Machine gun dealer does business at a brisk clip
BY JUDY L. THOMAS
Knight Ridder Newspapers
FAYETTE, Mo. - In just four years, Jeff and John Overstreet went from running a print shop to renting out machine guns to blaze away on their shooting range.
"Most people don't realize it's legal," said Jeff Overstreet, whose company, CMMG Inc., also manufactures and sells semiautomatic assault weapons and accessories.
CMMG, which stands for Central Missouri Machine Guns, is a frequent vendor at gun shows, setting up displays at 25 to 30 shows a year around Missouri. Its inventory of assault weapons is impressive.
One commemorates firefighters who died at the World Trade Center on Sept. 11, 2001. And the odd-looking PS90 is a civilian version of a weapon used by the Secret Service.
Although CMMG sells primarily to civilians, Overstreet said, it also does business with law enforcement agencies, the military and private contractors in Afghanistan and Iraq.
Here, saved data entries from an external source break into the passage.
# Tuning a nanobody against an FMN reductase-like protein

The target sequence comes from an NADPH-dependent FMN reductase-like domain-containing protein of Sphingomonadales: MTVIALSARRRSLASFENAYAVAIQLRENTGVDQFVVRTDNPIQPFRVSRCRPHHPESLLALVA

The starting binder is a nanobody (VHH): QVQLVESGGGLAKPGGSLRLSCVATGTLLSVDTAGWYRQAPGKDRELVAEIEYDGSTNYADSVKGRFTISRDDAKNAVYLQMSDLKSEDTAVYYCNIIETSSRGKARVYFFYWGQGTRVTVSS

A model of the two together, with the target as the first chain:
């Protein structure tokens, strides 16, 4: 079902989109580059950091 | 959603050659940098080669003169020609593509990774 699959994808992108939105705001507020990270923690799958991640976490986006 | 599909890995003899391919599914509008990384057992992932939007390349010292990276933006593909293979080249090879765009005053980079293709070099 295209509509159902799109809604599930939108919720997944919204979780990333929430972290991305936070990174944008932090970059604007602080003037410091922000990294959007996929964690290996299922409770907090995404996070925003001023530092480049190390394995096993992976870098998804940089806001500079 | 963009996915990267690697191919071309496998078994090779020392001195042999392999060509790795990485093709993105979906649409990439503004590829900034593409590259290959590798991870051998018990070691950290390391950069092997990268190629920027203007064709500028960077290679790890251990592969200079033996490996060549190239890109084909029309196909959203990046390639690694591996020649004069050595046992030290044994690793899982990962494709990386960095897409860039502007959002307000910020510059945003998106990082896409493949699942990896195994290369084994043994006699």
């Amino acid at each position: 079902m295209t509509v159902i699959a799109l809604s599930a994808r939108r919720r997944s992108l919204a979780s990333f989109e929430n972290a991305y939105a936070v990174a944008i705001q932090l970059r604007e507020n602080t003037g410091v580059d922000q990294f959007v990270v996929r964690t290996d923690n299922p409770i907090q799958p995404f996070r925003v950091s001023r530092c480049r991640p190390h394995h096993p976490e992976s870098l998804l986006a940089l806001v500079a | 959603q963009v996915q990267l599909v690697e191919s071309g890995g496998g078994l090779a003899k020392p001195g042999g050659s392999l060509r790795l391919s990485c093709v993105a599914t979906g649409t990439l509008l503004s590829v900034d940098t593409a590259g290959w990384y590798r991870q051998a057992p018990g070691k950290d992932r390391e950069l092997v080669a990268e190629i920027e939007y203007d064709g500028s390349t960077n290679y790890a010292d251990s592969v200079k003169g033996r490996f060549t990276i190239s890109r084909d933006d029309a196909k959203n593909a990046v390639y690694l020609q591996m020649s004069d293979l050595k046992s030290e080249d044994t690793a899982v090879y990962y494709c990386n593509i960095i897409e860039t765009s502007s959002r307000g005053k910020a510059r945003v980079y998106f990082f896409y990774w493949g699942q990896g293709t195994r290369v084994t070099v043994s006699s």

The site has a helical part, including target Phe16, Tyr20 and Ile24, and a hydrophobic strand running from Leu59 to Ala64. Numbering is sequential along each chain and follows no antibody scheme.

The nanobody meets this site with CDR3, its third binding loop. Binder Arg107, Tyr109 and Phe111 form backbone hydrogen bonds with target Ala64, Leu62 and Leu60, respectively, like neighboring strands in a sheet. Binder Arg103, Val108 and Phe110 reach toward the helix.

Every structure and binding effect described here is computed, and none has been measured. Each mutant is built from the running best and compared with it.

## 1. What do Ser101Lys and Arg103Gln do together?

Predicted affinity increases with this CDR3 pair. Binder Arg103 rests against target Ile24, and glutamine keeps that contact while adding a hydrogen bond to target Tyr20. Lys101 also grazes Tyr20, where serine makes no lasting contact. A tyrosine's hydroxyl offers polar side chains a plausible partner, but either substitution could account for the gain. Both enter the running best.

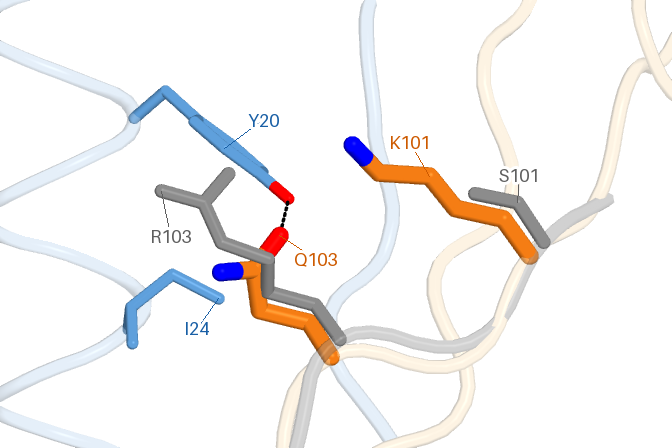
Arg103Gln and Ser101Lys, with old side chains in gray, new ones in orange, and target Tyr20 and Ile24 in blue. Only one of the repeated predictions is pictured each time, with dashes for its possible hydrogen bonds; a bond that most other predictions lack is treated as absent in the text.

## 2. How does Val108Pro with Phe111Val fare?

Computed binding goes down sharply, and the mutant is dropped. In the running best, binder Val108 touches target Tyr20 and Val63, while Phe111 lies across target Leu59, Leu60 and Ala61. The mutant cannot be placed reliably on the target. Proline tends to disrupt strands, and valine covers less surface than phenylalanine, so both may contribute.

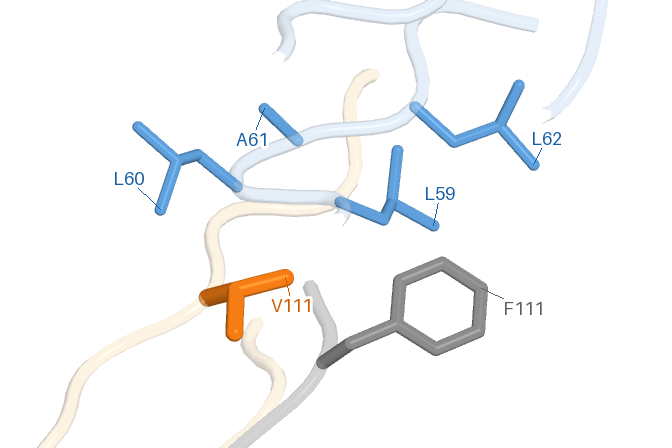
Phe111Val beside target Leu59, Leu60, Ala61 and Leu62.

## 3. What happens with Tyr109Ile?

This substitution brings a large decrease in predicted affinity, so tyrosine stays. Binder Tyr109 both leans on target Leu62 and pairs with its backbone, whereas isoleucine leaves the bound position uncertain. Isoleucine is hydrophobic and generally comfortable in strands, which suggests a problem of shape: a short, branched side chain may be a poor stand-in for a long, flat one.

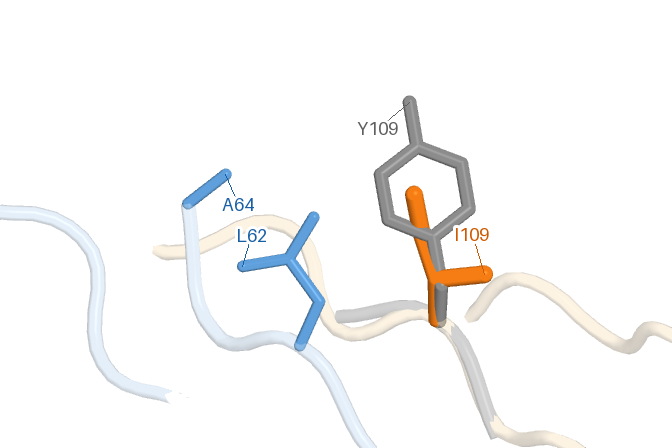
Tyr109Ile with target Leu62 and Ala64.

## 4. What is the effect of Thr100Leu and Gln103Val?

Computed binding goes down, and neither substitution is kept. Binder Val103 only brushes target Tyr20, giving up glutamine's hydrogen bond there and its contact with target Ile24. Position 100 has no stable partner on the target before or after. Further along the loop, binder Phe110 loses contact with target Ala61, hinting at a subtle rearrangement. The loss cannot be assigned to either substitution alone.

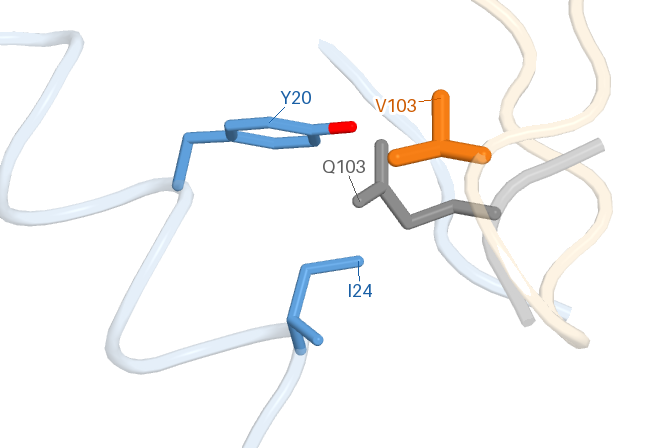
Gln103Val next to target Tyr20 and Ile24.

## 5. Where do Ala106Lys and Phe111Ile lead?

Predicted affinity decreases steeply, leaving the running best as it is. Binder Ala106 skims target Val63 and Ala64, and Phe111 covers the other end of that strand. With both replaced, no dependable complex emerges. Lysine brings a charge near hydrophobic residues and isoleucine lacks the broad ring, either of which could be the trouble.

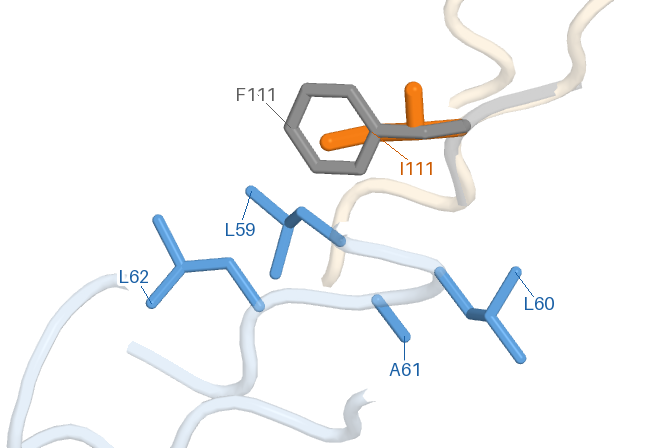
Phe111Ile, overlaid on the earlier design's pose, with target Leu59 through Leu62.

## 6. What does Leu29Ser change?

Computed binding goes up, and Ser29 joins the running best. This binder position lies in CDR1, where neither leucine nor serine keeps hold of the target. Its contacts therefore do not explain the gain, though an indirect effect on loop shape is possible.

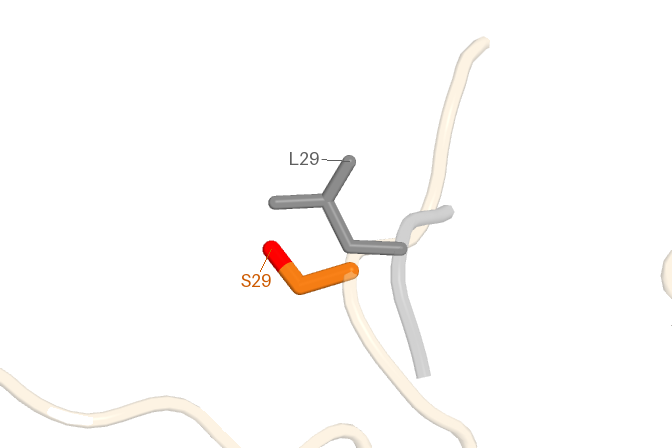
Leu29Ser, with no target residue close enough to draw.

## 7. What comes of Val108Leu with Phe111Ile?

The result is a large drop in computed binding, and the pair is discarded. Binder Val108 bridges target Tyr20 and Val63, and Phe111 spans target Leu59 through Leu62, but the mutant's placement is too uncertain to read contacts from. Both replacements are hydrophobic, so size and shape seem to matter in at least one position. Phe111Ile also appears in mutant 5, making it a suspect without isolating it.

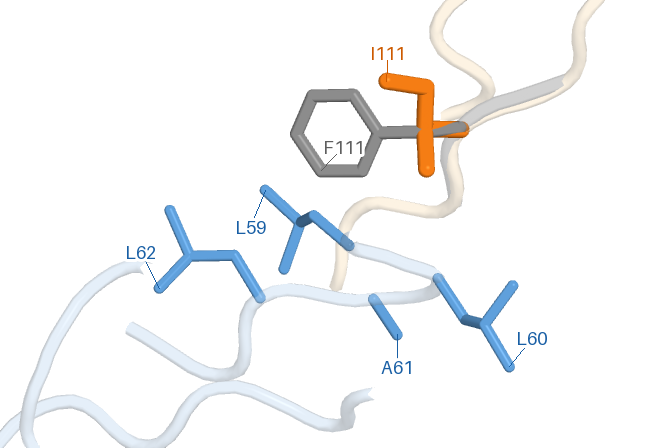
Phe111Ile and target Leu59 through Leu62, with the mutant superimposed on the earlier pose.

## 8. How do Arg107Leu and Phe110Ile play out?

It operates out of a nondescript building several miles outside Fayette.
"We take our business very, very seriously," Overstreet said. "When we applied for our federal license, everyone had to be fingerprinted and have their mug shots taken and the sheriff had to be notified. Then we all had to pass a federal background check."
Among CMMG's 20 machine gun models - available for rent only at their Fayette range - are the military M-16 and the MP5SD, which is used by law enforcement and counterterrorism agencies worldwide.
Before shooting the weapons, a person must sign a waiver and undergo a background check, Overstreet said.
His prices are $10 for a 30-round magazine, a bargain compared with what you would pay in Las Vegas, where similar enterprises charge $1 a round.
Still, it only takes about four seconds to empty a magazine. But some gun enthusiasts say it is worth the money.
"It can be fun, but it's harder to hit things than you think," said Kevin Jamison of the Western Missouri Shooters Alliance.
CMMG allows people to rent machine guns only during regular "shoots," which are usually held every month or two. Overstreet said the shoots draw from 80 to 150 people.
The company also sponsors competitions, such as the "Midwest 3-Gun Championships" coming up April 29 and 30. Prizes total in the thousands of dollars, and participants come from across the United States.
Renting is one thing, but buying a machine gun can be a major undertaking, Overstreet said.
"They're all subject to a very extensive federal background check," he said. "It usually takes about six months."
Machine guns also are not cheap. Overstreet noted that when the federal government started regulating machine guns in the gangster era of the 1930s, you could purchase one for $175.
Today, civilians can legally buy only machine guns made before 1986. Even an old M-16 can cost $7,000 to $15,000.